La Balma es una isla de devoción y fe en un mundo de montañas, es la estampa de la vida rural y profunda que todavía mantiene vivas sus tradiciones aunque apenas queden masoveros. Todos los años se siguen reuniendo miles de peregrinos en las diversas romerías, pero la más importante es la del 8 de septiembre, fiesta mayor de la virgen de la Balma. Durante todo el día van llegando los romeros y tienen lugar las danzas cuyo origen se pierde en la memoria. Tres días durarán las fiestas cuyos actos se ven completados con toros, bailes, chocolatadas y otros actos profanos similares a las fiestas patronales de cualquier población. Durante muchos siglos, la Balma fue también el consuelo del hambre y la miseria de la vida en las masías dispersas y pueblos abandonados.
El vigilante nos observa silencioso mientras realizamos las últimas fotos del santuario. La luz natural que penetra por las ventanas entreabiertas es tenue pero suficiente. El ambiente enigmático y sereno, como anclado en la historia, es difícil de plasmar en las imágenes. Desde fuera, el aspecto es imponente y el paisaje soberbio.
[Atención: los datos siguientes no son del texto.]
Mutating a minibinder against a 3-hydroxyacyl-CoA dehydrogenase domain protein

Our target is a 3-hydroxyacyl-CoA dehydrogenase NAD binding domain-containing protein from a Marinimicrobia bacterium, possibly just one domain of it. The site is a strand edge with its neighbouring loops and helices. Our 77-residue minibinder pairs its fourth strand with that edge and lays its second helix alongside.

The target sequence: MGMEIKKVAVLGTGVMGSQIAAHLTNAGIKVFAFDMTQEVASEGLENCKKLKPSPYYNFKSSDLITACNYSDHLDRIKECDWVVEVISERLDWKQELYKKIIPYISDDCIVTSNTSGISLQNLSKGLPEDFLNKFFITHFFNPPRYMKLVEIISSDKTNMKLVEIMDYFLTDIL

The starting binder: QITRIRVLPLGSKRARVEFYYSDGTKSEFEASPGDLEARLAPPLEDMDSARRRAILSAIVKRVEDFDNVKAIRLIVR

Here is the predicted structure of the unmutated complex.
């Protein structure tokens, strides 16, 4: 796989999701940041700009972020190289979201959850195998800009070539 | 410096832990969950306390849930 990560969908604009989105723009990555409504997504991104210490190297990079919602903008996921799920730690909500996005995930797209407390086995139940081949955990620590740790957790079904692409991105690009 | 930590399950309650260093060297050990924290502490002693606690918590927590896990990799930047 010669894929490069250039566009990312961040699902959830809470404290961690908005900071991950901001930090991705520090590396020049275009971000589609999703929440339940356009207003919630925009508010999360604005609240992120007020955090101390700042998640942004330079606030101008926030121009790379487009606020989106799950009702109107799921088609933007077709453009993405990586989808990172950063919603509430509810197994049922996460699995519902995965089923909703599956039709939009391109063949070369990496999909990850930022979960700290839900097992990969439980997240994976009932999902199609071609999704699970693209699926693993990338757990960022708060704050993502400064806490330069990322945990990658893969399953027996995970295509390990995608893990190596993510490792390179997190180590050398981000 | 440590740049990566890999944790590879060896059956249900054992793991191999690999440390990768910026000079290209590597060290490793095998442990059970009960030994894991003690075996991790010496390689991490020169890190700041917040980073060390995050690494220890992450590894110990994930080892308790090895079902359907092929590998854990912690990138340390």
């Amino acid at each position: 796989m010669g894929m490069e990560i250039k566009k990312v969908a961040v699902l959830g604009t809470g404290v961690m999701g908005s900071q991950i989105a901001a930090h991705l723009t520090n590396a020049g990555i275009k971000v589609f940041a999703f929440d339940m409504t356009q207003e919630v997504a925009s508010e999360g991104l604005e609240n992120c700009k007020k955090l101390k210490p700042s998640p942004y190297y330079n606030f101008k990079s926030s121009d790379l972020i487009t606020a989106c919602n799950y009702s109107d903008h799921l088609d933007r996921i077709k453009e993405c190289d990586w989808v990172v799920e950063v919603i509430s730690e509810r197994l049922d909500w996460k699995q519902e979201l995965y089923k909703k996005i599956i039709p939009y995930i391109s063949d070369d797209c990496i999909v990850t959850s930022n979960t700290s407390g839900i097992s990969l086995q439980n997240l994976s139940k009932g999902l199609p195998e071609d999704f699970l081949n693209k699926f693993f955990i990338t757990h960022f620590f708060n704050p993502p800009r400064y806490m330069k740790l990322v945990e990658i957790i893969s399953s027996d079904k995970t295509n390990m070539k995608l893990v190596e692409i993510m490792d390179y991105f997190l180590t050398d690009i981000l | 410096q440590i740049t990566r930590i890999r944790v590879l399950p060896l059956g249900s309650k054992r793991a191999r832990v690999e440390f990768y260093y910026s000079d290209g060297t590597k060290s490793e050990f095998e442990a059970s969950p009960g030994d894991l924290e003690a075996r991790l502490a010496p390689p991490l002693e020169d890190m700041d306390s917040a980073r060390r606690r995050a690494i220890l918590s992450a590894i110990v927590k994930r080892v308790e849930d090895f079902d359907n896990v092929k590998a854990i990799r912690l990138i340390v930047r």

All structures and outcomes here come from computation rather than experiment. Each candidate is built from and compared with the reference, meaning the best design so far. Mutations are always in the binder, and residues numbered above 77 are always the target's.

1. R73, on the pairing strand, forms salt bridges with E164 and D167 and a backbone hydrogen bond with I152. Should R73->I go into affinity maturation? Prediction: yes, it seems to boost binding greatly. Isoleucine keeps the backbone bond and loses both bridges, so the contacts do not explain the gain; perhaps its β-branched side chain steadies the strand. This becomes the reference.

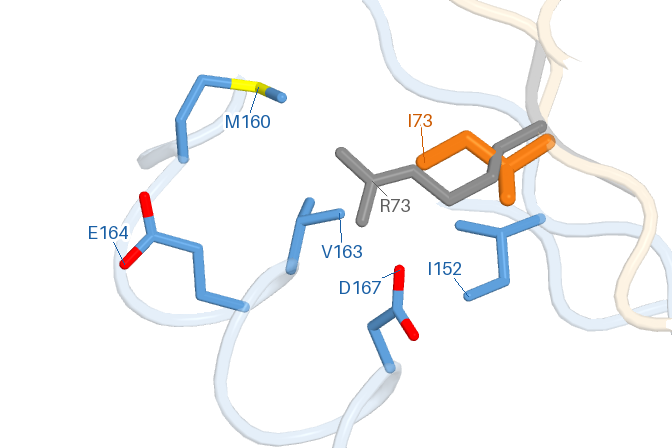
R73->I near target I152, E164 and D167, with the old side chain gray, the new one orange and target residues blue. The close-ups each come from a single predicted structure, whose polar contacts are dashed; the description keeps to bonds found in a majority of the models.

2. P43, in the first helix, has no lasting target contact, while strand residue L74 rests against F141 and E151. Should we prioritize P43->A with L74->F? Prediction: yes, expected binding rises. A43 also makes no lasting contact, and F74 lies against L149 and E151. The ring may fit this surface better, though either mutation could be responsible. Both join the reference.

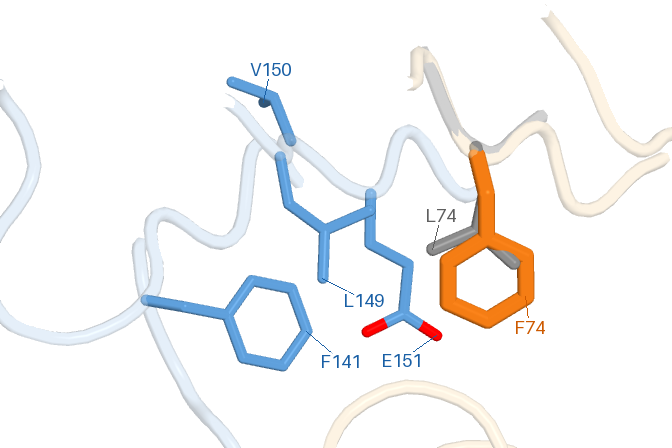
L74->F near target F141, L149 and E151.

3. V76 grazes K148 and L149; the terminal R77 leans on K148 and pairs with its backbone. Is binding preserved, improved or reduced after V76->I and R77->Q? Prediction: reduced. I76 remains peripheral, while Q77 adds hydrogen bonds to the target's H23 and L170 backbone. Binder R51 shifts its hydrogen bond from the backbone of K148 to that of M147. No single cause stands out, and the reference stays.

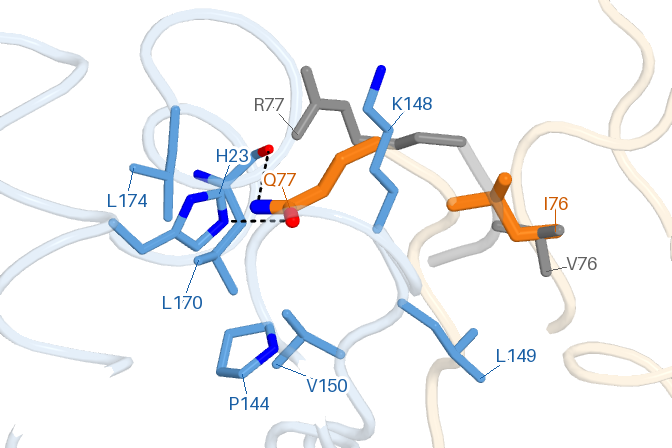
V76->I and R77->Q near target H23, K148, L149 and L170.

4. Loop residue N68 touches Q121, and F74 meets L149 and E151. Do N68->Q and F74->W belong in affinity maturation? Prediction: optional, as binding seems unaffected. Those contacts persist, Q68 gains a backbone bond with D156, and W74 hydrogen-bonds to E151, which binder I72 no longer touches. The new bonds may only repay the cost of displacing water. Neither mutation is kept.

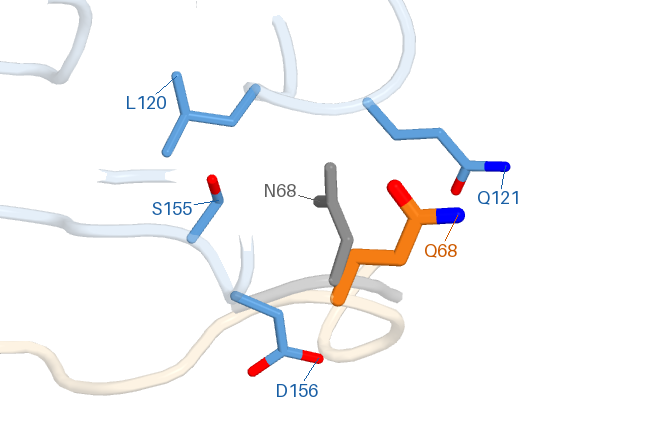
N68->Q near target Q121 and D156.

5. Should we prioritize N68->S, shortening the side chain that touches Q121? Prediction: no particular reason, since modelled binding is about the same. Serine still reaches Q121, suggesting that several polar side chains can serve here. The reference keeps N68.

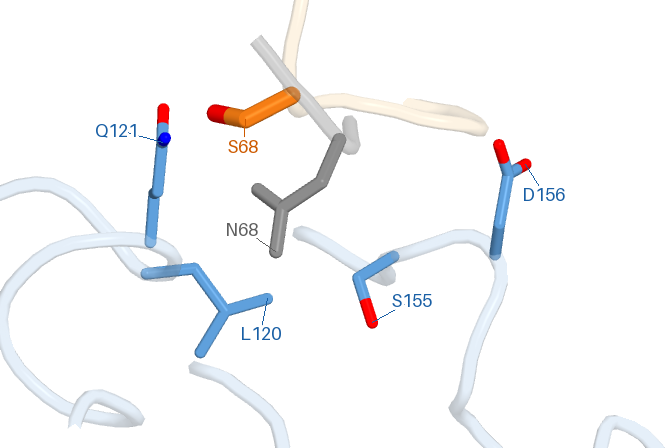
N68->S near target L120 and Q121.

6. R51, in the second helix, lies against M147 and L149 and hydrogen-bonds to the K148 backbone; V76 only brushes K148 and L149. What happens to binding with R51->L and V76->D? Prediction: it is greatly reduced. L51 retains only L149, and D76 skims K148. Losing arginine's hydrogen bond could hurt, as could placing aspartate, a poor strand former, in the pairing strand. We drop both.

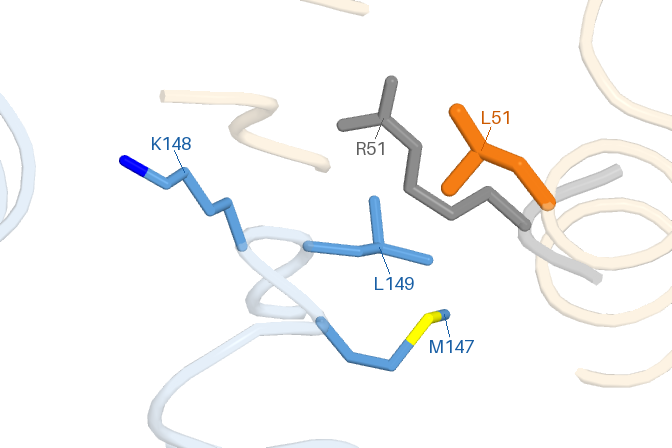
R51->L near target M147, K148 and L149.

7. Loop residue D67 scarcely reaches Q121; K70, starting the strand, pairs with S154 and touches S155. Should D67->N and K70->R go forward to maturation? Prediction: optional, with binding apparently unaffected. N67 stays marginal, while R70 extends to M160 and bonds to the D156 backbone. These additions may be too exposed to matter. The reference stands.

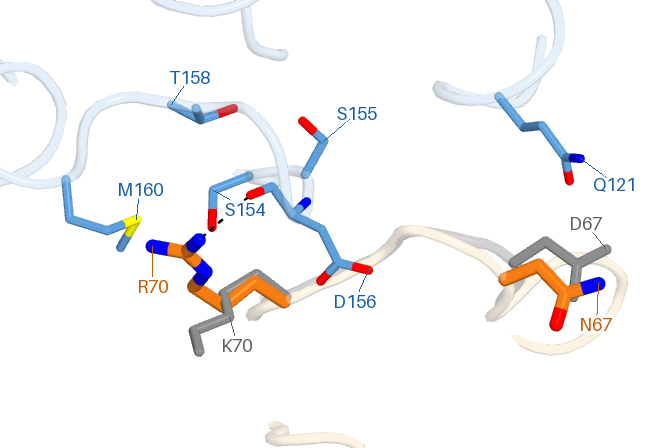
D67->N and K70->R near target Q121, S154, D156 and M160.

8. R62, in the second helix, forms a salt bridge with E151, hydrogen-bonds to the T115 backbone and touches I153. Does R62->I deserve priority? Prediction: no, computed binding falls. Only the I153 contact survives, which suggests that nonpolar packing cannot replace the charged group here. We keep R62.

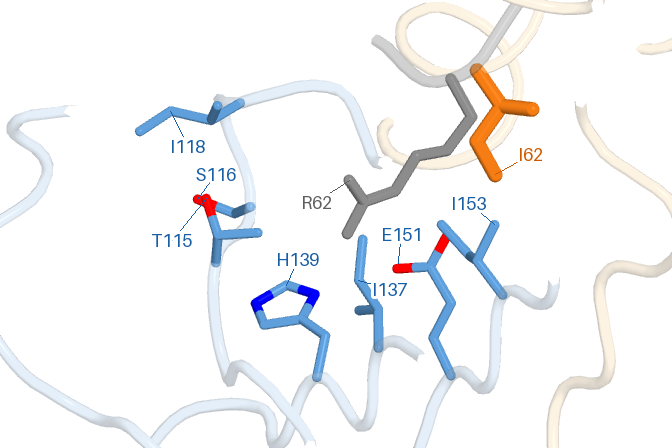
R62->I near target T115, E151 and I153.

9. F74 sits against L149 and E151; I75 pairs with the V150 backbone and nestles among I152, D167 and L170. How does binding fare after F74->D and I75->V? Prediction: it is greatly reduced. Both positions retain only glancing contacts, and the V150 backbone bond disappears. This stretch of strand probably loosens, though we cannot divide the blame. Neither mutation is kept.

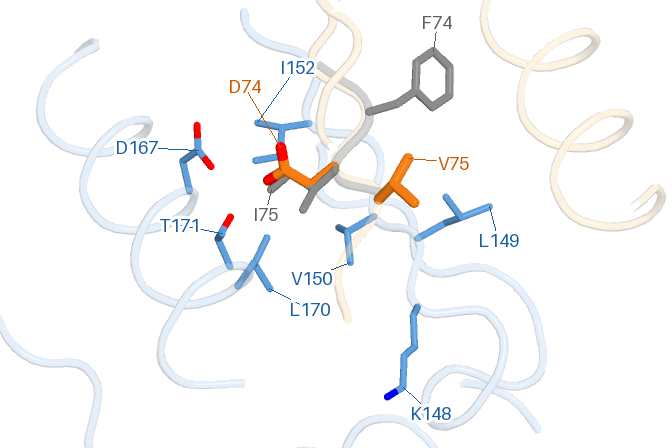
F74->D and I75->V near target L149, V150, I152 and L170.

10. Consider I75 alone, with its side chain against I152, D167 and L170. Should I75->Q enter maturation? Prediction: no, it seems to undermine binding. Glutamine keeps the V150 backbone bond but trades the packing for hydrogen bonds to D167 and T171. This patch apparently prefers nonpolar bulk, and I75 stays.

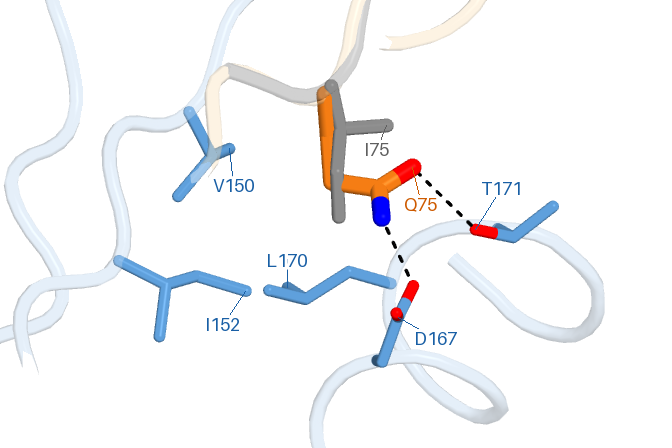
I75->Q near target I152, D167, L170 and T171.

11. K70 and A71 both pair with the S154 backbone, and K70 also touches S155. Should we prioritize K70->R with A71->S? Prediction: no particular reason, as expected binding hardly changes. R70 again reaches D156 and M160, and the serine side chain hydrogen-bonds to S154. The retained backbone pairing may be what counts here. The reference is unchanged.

El rio Bergantes, a veces seco, a veces desbordado, crea alargados bosques de ribera como una gigantesca serpiente verde cuya piel brilla con el sol mientras los pequeños huertos adquieren poco a poco los matices del otoño.
Atrapado entre las paredes calizas de la cueva y el fuerte olor a incienso y cera, el santuario de la Balma seguirá durante muchos años impregnando de misterio el sobrio paisaje dels Ports de Morella.